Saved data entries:
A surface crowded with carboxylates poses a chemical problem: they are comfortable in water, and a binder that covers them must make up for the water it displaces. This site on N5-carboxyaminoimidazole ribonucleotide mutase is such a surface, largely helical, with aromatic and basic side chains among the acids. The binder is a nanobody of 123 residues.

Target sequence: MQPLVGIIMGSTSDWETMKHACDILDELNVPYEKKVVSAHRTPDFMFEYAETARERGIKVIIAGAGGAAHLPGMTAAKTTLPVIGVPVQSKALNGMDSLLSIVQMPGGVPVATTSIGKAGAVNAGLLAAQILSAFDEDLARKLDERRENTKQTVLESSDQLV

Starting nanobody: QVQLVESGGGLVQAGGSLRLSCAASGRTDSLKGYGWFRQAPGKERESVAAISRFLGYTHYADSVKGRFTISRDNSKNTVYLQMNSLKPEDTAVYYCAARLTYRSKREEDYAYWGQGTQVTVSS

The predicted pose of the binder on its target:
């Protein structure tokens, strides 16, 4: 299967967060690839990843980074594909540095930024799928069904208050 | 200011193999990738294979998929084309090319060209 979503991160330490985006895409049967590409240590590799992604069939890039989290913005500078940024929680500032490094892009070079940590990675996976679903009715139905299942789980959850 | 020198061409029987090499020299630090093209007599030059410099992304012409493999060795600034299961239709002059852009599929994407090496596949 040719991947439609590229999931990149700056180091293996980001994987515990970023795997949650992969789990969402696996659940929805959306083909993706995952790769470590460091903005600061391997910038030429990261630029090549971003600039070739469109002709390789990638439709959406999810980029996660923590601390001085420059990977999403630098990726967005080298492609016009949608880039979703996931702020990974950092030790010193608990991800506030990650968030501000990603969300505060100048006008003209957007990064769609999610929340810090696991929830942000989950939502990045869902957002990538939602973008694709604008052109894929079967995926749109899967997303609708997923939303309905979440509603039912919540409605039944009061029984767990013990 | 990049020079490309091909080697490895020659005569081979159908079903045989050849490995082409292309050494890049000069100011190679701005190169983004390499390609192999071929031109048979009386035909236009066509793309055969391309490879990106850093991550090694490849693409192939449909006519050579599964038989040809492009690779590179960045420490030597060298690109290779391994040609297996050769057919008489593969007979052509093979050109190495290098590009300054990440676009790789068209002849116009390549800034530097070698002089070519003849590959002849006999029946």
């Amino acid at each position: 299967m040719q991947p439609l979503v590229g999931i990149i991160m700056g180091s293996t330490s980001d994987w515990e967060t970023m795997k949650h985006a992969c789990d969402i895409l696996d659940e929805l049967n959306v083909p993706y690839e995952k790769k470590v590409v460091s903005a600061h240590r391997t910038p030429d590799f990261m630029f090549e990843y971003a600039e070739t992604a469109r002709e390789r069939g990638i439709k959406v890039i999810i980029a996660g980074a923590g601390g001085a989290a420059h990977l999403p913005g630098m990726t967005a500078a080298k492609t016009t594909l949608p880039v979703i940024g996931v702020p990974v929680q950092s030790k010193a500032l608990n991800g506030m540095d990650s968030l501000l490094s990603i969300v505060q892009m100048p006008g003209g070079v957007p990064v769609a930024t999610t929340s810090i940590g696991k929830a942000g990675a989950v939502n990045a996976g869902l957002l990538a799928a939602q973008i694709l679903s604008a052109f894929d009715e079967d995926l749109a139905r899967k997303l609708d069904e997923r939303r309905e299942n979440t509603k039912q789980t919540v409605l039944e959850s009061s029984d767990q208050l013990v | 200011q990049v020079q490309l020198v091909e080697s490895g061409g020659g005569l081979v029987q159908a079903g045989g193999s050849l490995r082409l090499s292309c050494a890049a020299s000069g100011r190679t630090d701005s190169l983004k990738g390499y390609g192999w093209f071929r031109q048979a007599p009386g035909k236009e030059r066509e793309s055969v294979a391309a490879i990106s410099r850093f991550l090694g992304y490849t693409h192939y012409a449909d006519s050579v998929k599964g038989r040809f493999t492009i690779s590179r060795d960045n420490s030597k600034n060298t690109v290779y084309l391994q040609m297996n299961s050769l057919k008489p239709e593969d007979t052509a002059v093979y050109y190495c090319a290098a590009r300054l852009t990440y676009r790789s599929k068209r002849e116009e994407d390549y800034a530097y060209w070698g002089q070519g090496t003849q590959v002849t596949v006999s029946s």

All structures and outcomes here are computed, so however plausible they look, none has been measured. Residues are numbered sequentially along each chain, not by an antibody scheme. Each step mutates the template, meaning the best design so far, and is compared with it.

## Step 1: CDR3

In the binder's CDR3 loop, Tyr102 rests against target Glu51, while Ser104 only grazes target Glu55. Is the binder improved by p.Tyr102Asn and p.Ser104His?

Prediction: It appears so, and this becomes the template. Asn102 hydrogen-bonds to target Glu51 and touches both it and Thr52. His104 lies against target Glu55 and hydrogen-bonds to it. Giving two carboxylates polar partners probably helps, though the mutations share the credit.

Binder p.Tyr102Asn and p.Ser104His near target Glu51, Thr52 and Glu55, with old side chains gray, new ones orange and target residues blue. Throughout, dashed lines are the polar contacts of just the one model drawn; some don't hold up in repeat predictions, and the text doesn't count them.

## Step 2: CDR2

**Task directions:** Using the entries above, tally every line that holds the word "them". Answer with that number only.

**Answer to the problem:** 2